As I write this, I am in San Luis Obispo attending a three-day training on the Lindamood Phoneme Sequencing® (LiPS®) Program.  The LiPS program is recommended by Susan Barton as an intervention for children who are not able to pass the Barton Screening and are, therefore, not yet ready for the Barton Program.  LiPS can help fill in the necessary gaps for a child to be successful in the Barton Program.

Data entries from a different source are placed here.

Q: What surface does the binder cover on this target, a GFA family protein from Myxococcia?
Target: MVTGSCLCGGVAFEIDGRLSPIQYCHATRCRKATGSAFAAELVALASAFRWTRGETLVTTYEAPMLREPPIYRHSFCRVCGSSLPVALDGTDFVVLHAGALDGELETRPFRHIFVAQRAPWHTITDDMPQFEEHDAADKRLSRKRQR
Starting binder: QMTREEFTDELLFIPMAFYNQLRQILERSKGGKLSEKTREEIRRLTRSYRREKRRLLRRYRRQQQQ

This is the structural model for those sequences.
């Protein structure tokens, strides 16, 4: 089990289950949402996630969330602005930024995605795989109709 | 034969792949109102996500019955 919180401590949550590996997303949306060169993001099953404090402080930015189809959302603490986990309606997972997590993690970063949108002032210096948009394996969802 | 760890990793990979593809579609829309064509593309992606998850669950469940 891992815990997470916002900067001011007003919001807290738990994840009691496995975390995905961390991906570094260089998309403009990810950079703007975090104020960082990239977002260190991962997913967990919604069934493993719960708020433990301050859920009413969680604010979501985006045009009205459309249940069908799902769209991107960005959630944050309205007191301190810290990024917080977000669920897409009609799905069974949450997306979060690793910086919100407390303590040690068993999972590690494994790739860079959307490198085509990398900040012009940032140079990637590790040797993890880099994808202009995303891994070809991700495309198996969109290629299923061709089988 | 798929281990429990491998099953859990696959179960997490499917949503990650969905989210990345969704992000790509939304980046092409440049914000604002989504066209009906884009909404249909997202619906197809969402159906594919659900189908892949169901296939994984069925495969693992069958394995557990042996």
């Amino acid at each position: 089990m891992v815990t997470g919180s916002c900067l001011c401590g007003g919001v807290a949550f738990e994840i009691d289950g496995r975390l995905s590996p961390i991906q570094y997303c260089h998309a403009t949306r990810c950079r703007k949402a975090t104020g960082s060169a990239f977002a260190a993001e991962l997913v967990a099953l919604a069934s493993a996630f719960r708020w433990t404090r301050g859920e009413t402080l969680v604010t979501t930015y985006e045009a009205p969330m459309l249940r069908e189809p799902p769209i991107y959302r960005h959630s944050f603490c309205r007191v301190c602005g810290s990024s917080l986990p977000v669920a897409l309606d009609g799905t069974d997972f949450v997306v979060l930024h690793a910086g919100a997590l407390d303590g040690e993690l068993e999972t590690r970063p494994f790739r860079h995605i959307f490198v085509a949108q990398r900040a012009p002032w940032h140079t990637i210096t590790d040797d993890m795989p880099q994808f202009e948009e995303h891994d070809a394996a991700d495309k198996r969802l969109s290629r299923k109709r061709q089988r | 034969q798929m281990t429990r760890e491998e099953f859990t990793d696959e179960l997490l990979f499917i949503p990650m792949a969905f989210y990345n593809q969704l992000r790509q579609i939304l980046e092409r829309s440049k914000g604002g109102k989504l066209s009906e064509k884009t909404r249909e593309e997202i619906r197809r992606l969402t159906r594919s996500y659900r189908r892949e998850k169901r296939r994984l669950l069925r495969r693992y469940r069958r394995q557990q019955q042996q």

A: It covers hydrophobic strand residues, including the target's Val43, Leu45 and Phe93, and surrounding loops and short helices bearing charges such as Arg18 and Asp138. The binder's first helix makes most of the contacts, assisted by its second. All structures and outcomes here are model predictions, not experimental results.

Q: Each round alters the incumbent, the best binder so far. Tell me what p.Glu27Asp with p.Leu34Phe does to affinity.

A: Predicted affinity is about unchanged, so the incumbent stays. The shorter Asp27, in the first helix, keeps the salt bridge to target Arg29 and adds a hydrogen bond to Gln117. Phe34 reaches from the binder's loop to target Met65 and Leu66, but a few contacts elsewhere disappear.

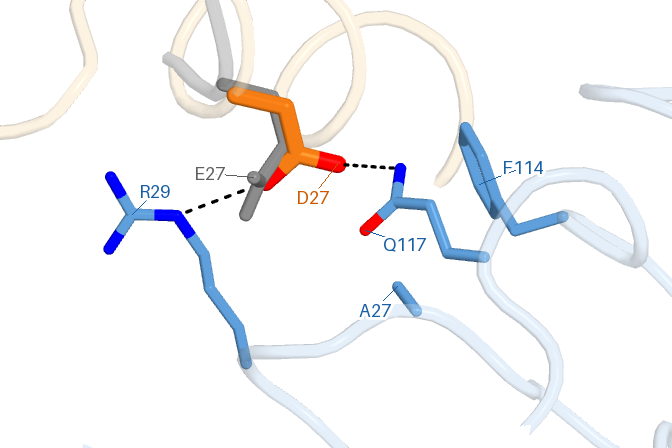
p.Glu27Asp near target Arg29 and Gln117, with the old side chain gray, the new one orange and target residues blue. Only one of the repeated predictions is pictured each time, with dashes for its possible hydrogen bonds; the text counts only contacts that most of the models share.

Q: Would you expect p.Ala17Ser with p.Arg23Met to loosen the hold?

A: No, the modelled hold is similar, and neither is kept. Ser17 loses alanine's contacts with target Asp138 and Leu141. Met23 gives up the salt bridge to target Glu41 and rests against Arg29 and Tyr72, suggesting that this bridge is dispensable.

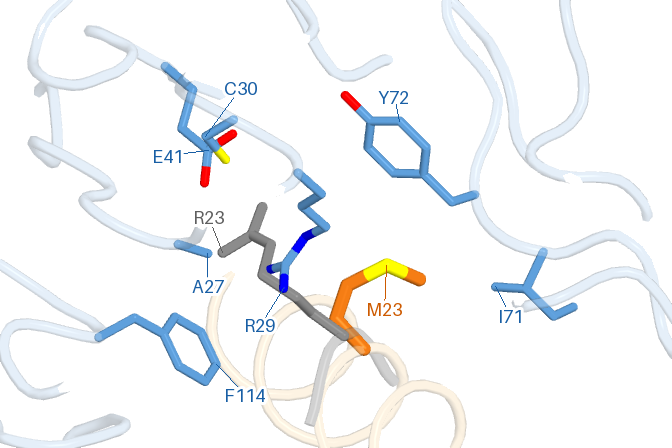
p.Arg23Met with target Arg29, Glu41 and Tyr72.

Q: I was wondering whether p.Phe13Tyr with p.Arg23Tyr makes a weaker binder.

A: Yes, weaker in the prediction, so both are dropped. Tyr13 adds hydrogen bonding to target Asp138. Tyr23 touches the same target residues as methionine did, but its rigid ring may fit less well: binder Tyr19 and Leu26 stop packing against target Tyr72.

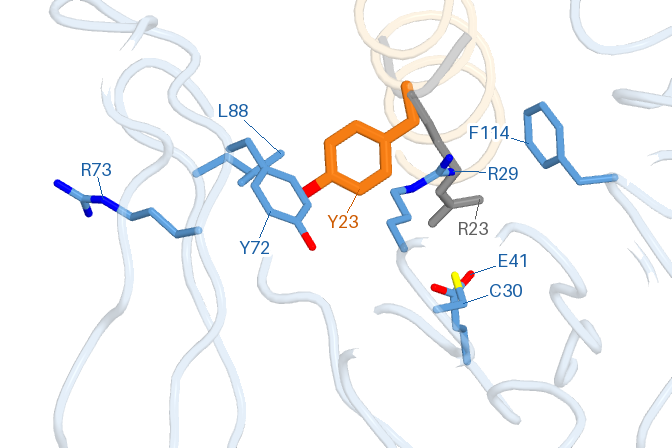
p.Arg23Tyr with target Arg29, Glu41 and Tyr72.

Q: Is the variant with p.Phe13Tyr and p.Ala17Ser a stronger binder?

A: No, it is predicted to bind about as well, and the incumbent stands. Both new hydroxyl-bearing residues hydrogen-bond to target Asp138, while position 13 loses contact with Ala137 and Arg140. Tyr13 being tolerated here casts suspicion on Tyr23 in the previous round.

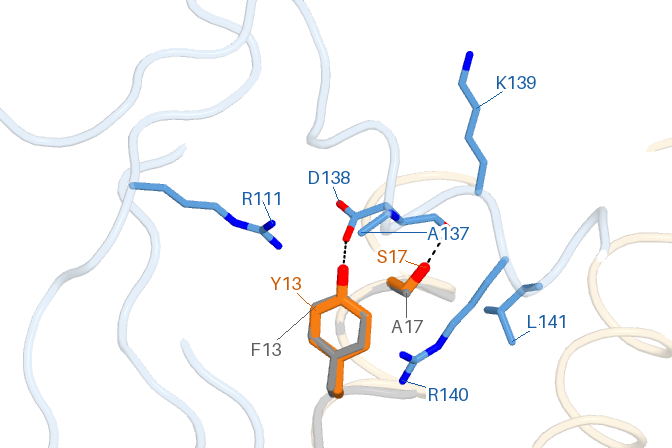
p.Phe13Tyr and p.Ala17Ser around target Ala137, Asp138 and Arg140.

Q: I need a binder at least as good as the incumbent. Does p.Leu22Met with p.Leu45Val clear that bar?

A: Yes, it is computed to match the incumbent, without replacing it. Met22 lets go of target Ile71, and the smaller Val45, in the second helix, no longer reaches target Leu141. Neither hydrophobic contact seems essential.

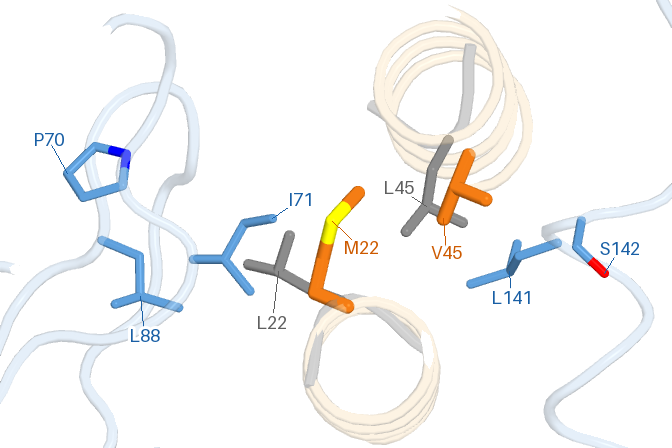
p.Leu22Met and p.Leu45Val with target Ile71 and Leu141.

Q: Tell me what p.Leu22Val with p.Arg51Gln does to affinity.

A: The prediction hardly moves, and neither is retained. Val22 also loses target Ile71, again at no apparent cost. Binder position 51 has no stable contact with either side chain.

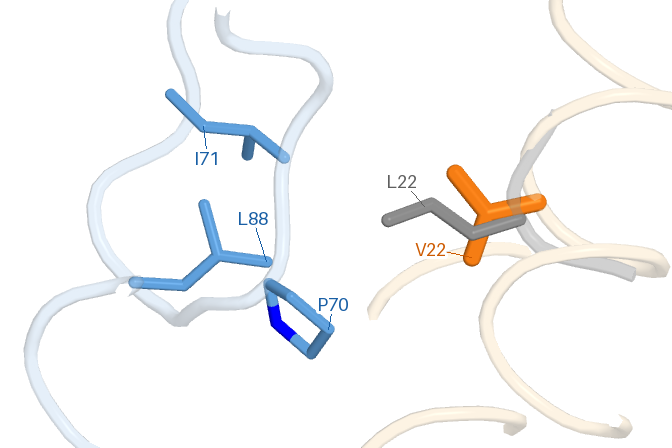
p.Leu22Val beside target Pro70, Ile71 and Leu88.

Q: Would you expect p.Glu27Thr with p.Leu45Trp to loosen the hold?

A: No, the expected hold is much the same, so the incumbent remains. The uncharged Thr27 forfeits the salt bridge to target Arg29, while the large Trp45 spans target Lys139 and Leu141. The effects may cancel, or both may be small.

The Lindamood-Bell website offers the following description of the LiPS Program:

Problem
John is unable to read and spell words to his potential.  He has been labeled "dyslexic" or "learning disabled."  Despite numerous attempts to teach him, John cannot decode written words and has to guess from memory or context cues.
 
Cause
A primary cause of decoding and spelling problems is difficulty in judging sounds within words. This is called weak phonemic awareness.  This weakness in phonological processing causes individuals to omit, substitute, and reverse sounds and letters within words. This is also a cause of difficulty in learning a second language. Individuals with weak phonological processing cannot get the words off the page: they cannot judge whether what they say matches what they see. 

Symptoms
Many children and adults have difficulty judging sounds within words.  Although they see letters correctly, they cannot detect and correct their errors in reading and spelling.  This causes:
  • Weak Decoding--Errors such as "steam" for stream, "imagination" for immigration, "claps" for clasps, etc.
  • Weak Spelling--Errors such as "gril" for girl, "cret" for correct, "equetment" for equipment, etc.
  • Pronunciation Errors--Errors such as "death" for deaf, "flusterated" for frustrated, etc.
Solution
The Lindamood Phoneme Sequencing® (LiPS®) Program successfully stimulates phonemic awareness.  Individuals become aware of the mouth actions which produce speech sounds. This awareness becomes the means of verifying sounds within words and enables individuals to become self-correcting in reading and spelling, and speech.